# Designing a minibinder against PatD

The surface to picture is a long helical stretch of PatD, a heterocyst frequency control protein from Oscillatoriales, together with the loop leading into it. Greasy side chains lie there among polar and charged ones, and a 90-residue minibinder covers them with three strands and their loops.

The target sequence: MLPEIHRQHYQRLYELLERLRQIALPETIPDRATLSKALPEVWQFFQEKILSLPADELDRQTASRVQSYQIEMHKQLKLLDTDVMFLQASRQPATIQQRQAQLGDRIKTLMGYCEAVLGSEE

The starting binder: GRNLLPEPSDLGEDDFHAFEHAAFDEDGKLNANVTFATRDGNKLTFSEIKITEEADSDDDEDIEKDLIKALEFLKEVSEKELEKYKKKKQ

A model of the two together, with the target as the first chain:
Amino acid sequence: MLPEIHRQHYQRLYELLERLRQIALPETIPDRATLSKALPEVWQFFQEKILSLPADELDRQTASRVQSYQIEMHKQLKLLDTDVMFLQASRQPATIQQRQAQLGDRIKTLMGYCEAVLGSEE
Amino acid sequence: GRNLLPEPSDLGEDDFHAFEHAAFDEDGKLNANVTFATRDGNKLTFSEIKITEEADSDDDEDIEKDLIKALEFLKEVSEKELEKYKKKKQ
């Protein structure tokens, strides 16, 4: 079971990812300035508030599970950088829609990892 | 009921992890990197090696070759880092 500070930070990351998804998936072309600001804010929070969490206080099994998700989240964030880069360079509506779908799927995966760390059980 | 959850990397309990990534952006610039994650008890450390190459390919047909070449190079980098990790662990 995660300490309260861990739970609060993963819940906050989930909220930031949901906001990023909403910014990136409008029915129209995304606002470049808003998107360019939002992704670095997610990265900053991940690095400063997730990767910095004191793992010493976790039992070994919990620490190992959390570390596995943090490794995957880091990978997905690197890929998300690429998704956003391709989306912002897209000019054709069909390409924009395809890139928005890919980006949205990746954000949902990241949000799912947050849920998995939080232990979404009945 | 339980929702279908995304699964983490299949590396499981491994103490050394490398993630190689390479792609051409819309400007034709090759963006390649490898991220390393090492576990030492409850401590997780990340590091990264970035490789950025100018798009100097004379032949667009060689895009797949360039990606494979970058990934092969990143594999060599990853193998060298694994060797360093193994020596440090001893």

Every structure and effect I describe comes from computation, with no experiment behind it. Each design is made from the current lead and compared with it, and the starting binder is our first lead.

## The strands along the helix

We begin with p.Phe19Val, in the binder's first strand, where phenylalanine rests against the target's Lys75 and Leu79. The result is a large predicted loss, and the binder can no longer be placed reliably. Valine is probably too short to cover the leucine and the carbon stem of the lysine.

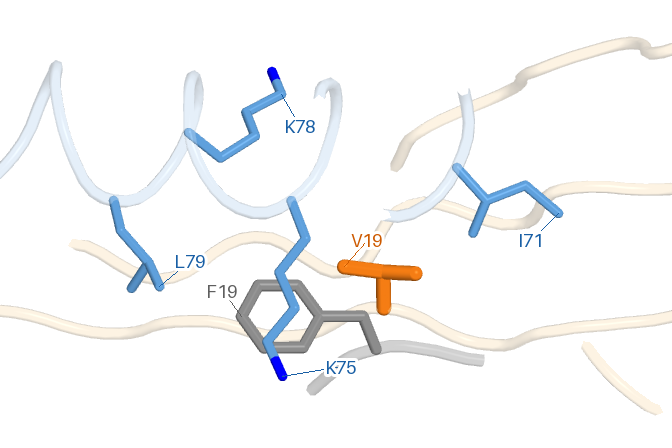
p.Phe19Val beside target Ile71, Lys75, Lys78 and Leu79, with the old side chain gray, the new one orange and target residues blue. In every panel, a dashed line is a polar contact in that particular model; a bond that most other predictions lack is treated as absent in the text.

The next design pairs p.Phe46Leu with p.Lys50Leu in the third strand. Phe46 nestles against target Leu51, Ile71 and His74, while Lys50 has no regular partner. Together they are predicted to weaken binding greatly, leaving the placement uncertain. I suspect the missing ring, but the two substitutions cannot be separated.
-=-=-
Directions ->
Retype the listing above exactly as it appears, omitting the pictures.

Answer for the task ->
# Designing a minibinder against PatD

The surface to picture is a long helical stretch of PatD, a heterocyst frequency control protein from Oscillatoriales, together with the loop leading into it. Greasy side chains lie there among polar and charged ones, and a 90-residue minibinder covers them with three strands and their loops.

The target sequence: MLPEIHRQHYQRLYELLERLRQIALPETIPDRATLSKALPEVWQFFQEKILSLPADELDRQTASRVQSYQIEMHKQLKLLDTDVMFLQASRQPATIQQRQAQLGDRIKTLMGYCEAVLGSEE

The starting binder: GRNLLPEPSDLGEDDFHAFEHAAFDEDGKLNANVTFATRDGNKLTFSEIKITEEADSDDDEDIEKDLIKALEFLKEVSEKELEKYKKKKQ

A model of the two together, with the target as the first chain:
Amino acid sequence: MLPEIHRQHYQRLYELLERLRQIALPETIPDRATLSKALPEVWQFFQEKILSLPADELDRQTASRVQSYQIEMHKQLKLLDTDVMFLQASRQPATIQQRQAQLGDRIKTLMGYCEAVLGSEE
Amino acid sequence: GRNLLPEPSDLGEDDFHAFEHAAFDEDGKLNANVTFATRDGNKLTFSEIKITEEADSDDDEDIEKDLIKALEFLKEVSEKELEKYKKKKQ
């Protein structure tokens, strides 16, 4: 079971990812300035508030599970950088829609990892 | 009921992890990197090696070759880092 500070930070990351998804998936072309600001804010929070969490206080099994998700989240964030880069360079509506779908799927995966760390059980 | 959850990397309990990534952006610039994650008890450390190459390919047909070449190079980098990790662990 995660300490309260861990739970609060993963819940906050989930909220930031949901906001990023909403910014990136409008029915129209995304606002470049808003998107360019939002992704670095997610990265900053991940690095400063997730990767910095004191793992010493976790039992070994919990620490190992959390570390596995943090490794995957880091990978997905690197890929998300690429998704956003391709989306912002897209000019054709069909390409924009395809890139928005890919980006949205990746954000949902990241949000799912947050849920998995939080232990979404009945 | 339980929702279908995304699964983490299949590396499981491994103490050394490398993630190689390479792609051409819309400007034709090759963006390649490898991220390393090492576990030492409850401590997780990340590091990264970035490789950025100018798009100097004379032949667009060689895009797949360039990606494979970058990934092969990143594999060599990853193998060298694994060797360093193994020596440090001893």

Every structure and effect I describe comes from computation, with no experiment behind it. Each design is made from the current lead and compared with it, and the starting binder is our first lead.

## The strands along the helix

We begin with p.Phe19Val, in the binder's first strand, where phenylalanine rests against the target's Lys75 and Leu79. The result is a large predicted loss, and the binder can no longer be placed reliably. Valine is probably too short to cover the leucine and the carbon stem of the lysine.

p.Phe19Val beside target Ile71, Lys75, Lys78 and Leu79, with the old side chain gray, the new one orange and target residues blue. In every panel, a dashed line is a polar contact in that particular model; a bond that most other predictions lack is treated as absent in the text.

The next design pairs p.Phe46Leu with p.Lys50Leu in the third strand. Phe46 nestles against target Leu51, Ile71 and His74, while Lys50 has no regular partner. Together they are predicted to weaken binding greatly, leaving the placement uncertain. I suspect the missing ring, but the two substitutions cannot be separated.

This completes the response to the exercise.